Items listed in a dataset —
• • • • •

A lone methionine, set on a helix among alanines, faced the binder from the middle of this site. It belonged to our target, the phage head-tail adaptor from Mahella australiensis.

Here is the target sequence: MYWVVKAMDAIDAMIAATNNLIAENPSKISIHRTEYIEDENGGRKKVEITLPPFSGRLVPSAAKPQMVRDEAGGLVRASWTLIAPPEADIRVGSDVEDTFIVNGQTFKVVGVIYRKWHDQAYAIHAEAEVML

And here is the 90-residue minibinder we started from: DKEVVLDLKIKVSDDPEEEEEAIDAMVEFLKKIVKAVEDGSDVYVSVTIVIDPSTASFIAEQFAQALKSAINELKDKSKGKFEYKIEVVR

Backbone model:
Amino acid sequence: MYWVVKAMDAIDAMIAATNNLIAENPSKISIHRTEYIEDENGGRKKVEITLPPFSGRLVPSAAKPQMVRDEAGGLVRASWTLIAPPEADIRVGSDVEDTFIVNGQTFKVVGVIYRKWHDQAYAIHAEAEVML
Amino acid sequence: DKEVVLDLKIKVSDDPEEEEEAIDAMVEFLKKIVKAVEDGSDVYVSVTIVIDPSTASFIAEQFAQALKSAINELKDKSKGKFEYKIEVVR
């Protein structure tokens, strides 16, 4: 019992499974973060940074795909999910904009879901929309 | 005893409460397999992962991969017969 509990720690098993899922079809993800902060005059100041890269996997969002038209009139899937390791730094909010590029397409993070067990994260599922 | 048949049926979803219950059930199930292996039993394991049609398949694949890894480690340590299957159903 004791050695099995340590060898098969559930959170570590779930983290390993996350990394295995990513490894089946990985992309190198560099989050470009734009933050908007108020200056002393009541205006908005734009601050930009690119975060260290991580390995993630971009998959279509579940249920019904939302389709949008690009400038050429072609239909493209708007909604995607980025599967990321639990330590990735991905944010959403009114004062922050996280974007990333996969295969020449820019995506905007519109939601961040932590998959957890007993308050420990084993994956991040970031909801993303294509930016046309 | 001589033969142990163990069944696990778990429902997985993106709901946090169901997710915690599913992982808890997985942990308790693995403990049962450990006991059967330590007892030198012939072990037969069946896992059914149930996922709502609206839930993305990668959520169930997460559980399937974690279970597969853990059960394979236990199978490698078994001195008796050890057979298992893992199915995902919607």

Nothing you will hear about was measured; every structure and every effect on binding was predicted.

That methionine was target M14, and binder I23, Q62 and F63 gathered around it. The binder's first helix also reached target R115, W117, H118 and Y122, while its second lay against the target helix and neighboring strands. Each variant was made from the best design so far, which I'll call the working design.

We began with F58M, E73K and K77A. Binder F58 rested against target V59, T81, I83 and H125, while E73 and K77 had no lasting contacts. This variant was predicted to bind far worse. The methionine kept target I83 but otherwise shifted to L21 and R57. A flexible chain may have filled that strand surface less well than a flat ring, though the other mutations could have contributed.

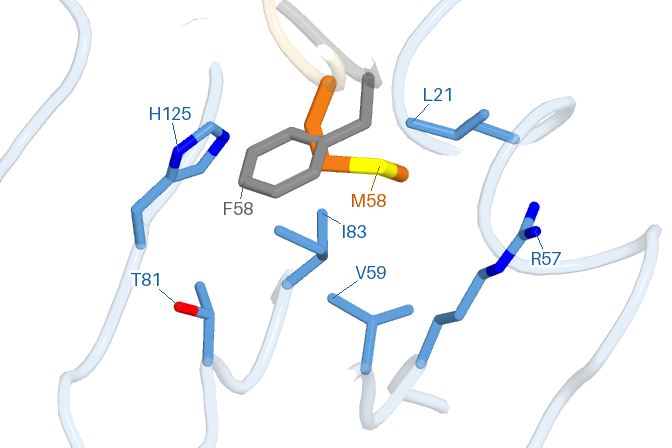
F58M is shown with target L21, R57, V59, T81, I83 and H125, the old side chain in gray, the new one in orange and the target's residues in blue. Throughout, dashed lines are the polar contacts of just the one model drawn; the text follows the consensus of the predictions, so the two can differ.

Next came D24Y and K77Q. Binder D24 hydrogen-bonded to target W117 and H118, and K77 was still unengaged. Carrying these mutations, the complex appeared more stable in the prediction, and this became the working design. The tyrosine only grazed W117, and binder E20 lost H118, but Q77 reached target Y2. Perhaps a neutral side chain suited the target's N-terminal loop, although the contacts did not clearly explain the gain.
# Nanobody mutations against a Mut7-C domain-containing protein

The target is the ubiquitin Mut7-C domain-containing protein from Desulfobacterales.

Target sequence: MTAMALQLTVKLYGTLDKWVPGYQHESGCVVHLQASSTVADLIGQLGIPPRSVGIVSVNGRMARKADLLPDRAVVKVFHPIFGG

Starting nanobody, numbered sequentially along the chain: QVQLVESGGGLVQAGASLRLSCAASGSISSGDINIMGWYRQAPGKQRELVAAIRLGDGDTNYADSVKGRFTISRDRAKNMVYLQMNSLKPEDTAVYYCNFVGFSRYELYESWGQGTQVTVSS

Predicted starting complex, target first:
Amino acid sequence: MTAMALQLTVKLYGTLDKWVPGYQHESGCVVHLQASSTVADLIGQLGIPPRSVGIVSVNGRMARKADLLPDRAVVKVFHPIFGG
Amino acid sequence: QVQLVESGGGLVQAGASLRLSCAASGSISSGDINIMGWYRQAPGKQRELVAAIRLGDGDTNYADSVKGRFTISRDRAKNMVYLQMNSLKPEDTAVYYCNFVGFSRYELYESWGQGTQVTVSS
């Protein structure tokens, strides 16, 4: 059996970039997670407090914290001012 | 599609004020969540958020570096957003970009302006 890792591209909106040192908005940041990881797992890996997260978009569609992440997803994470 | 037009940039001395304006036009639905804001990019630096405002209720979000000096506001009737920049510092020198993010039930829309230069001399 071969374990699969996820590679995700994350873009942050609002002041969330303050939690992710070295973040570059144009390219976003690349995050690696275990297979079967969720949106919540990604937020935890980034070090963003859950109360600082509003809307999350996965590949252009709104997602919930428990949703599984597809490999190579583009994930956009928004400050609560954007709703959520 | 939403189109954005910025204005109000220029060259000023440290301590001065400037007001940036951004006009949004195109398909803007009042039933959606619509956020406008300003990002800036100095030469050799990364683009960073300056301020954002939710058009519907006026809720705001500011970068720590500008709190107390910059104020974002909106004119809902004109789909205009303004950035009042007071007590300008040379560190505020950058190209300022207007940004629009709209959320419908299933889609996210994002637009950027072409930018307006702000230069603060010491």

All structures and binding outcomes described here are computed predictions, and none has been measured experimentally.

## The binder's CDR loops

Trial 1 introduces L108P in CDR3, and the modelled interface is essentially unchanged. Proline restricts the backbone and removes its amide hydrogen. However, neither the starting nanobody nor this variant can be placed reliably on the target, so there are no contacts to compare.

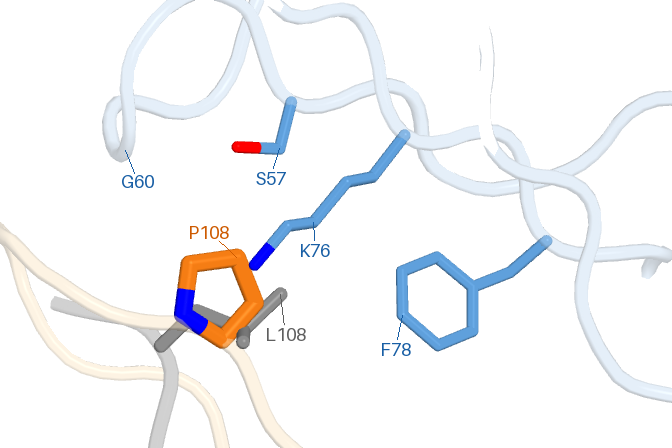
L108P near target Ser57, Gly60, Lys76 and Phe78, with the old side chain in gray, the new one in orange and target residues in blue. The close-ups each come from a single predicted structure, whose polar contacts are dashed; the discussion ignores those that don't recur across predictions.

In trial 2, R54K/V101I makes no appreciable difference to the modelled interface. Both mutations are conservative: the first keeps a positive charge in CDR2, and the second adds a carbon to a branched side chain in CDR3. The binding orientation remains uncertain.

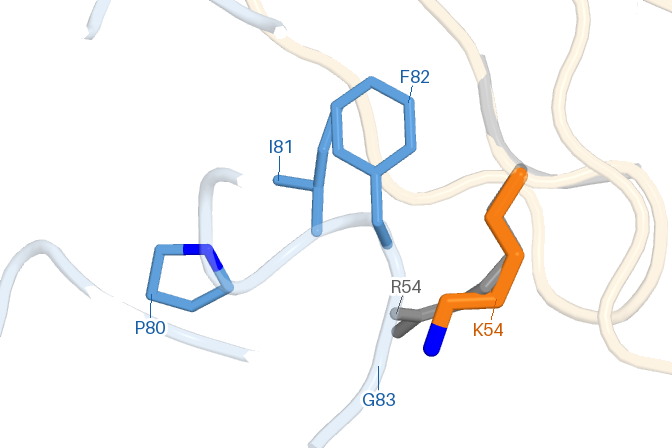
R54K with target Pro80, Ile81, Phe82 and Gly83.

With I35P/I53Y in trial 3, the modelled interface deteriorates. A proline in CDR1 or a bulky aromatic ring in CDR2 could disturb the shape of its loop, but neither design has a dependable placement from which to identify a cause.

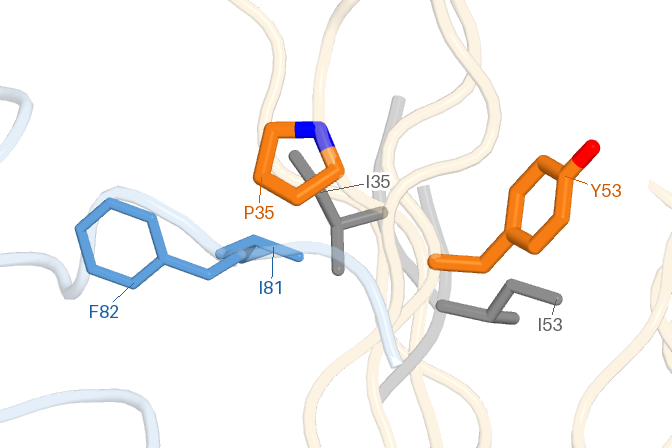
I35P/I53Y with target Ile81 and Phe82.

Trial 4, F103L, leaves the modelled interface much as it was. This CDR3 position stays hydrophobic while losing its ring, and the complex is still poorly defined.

• • • • •

WORK TASK — Reproduce each line above precisely, with no pictures.

SOLUTION TO THIS TASK —
A lone methionine, set on a helix among alanines, faced the binder from the middle of this site. It belonged to our target, the phage head-tail adaptor from Mahella australiensis.

Here is the target sequence: MYWVVKAMDAIDAMIAATNNLIAENPSKISIHRTEYIEDENGGRKKVEITLPPFSGRLVPSAAKPQMVRDEAGGLVRASWTLIAPPEADIRVGSDVEDTFIVNGQTFKVVGVIYRKWHDQAYAIHAEAEVML

And here is the 90-residue minibinder we started from: DKEVVLDLKIKVSDDPEEEEEAIDAMVEFLKKIVKAVEDGSDVYVSVTIVIDPSTASFIAEQFAQALKSAINELKDKSKGKFEYKIEVVR

Backbone model:
Amino acid sequence: MYWVVKAMDAIDAMIAATNNLIAENPSKISIHRTEYIEDENGGRKKVEITLPPFSGRLVPSAAKPQMVRDEAGGLVRASWTLIAPPEADIRVGSDVEDTFIVNGQTFKVVGVIYRKWHDQAYAIHAEAEVML
Amino acid sequence: DKEVVLDLKIKVSDDPEEEEEAIDAMVEFLKKIVKAVEDGSDVYVSVTIVIDPSTASFIAEQFAQALKSAINELKDKSKGKFEYKIEVVR
């Protein structure tokens, strides 16, 4: 019992499974973060940074795909999910904009879901929309 | 005893409460397999992962991969017969 509990720690098993899922079809993800902060005059100041890269996997969002038209009139899937390791730094909010590029397409993070067990994260599922 | 048949049926979803219950059930199930292996039993394991049609398949694949890894480690340590299957159903 004791050695099995340590060898098969559930959170570590779930983290390993996350990394295995990513490894089946990985992309190198560099989050470009734009933050908007108020200056002393009541205006908005734009601050930009690119975060260290991580390995993630971009998959279509579940249920019904939302389709949008690009400038050429072609239909493209708007909604995607980025599967990321639990330590990735991905944010959403009114004062922050996280974007990333996969295969020449820019995506905007519109939601961040932590998959957890007993308050420990084993994956991040970031909801993303294509930016046309 | 001589033969142990163990069944696990778990429902997985993106709901946090169901997710915690599913992982808890997985942990308790693995403990049962450990006991059967330590007892030198012939072990037969069946896992059914149930996922709502609206839930993305990668959520169930997460559980399937974690279970597969853990059960394979236990199978490698078994001195008796050890057979298992893992199915995902919607």

Nothing you will hear about was measured; every structure and every effect on binding was predicted.

That methionine was target M14, and binder I23, Q62 and F63 gathered around it. The binder's first helix also reached target R115, W117, H118 and Y122, while its second lay against the target helix and neighboring strands. Each variant was made from the best design so far, which I'll call the working design.

We began with F58M, E73K and K77A. Binder F58 rested against target V59, T81, I83 and H125, while E73 and K77 had no lasting contacts. This variant was predicted to bind far worse. The methionine kept target I83 but otherwise shifted to L21 and R57. A flexible chain may have filled that strand surface less well than a flat ring, though the other mutations could have contributed.

F58M is shown with target L21, R57, V59, T81, I83 and H125, the old side chain in gray, the new one in orange and the target's residues in blue. Throughout, dashed lines are the polar contacts of just the one model drawn; the text follows the consensus of the predictions, so the two can differ.

Next came D24Y and K77Q. Binder D24 hydrogen-bonded to target W117 and H118, and K77 was still unengaged. Carrying these mutations, the complex appeared more stable in the prediction, and this became the working design. The tyrosine only grazed W117, and binder E20 lost H118, but Q77 reached target Y2. Perhaps a neutral side chain suited the target's N-terminal loop, although the contacts did not clearly explain the gain.
# Nanobody mutations against a Mut7-C domain-containing protein

The target is the ubiquitin Mut7-C domain-containing protein from Desulfobacterales.

Target sequence: MTAMALQLTVKLYGTLDKWVPGYQHESGCVVHLQASSTVADLIGQLGIPPRSVGIVSVNGRMARKADLLPDRAVVKVFHPIFGG

Starting nanobody, numbered sequentially along the chain: QVQLVESGGGLVQAGASLRLSCAASGSISSGDINIMGWYRQAPGKQRELVAAIRLGDGDTNYADSVKGRFTISRDRAKNMVYLQMNSLKPEDTAVYYCNFVGFSRYELYESWGQGTQVTVSS

Predicted starting complex, target first:
Amino acid sequence: MTAMALQLTVKLYGTLDKWVPGYQHESGCVVHLQASSTVADLIGQLGIPPRSVGIVSVNGRMARKADLLPDRAVVKVFHPIFGG
Amino acid sequence: QVQLVESGGGLVQAGASLRLSCAASGSISSGDINIMGWYRQAPGKQRELVAAIRLGDGDTNYADSVKGRFTISRDRAKNMVYLQMNSLKPEDTAVYYCNFVGFSRYELYESWGQGTQVTVSS
């Protein structure tokens, strides 16, 4: 059996970039997670407090914290001012 | 599609004020969540958020570096957003970009302006 890792591209909106040192908005940041990881797992890996997260978009569609992440997803994470 | 037009940039001395304006036009639905804001990019630096405002209720979000000096506001009737920049510092020198993010039930829309230069001399 071969374990699969996820590679995700994350873009942050609002002041969330303050939690992710070295973040570059144009390219976003690349995050690696275990297979079967969720949106919540990604937020935890980034070090963003859950109360600082509003809307999350996965590949252009709104997602919930428990949703599984597809490999190579583009994930956009928004400050609560954007709703959520 | 939403189109954005910025204005109000220029060259000023440290301590001065400037007001940036951004006009949004195109398909803007009042039933959606619509956020406008300003990002800036100095030469050799990364683009960073300056301020954002939710058009519907006026809720705001500011970068720590500008709190107390910059104020974002909106004119809902004109789909205009303004950035009042007071007590300008040379560190505020950058190209300022207007940004629009709209959320419908299933889609996210994002637009950027072409930018307006702000230069603060010491």

All structures and binding outcomes described here are computed predictions, and none has been measured experimentally.

## The binder's CDR loops

Trial 1 introduces L108P in CDR3, and the modelled interface is essentially unchanged. Proline restricts the backbone and removes its amide hydrogen. However, neither the starting nanobody nor this variant can be placed reliably on the target, so there are no contacts to compare.

L108P near target Ser57, Gly60, Lys76 and Phe78, with the old side chain in gray, the new one in orange and target residues in blue. The close-ups each come from a single predicted structure, whose polar contacts are dashed; the discussion ignores those that don't recur across predictions.

In trial 2, R54K/V101I makes no appreciable difference to the modelled interface. Both mutations are conservative: the first keeps a positive charge in CDR2, and the second adds a carbon to a branched side chain in CDR3. The binding orientation remains uncertain.

R54K with target Pro80, Ile81, Phe82 and Gly83.

With I35P/I53Y in trial 3, the modelled interface deteriorates. A proline in CDR1 or a bulky aromatic ring in CDR2 could disturb the shape of its loop, but neither design has a dependable placement from which to identify a cause.

I35P/I53Y with target Ile81 and Phe82.

Trial 4, F103L, leaves the modelled interface much as it was. This CDR3 position stays hydrophobic while losing its ring, and the complex is still poorly defined.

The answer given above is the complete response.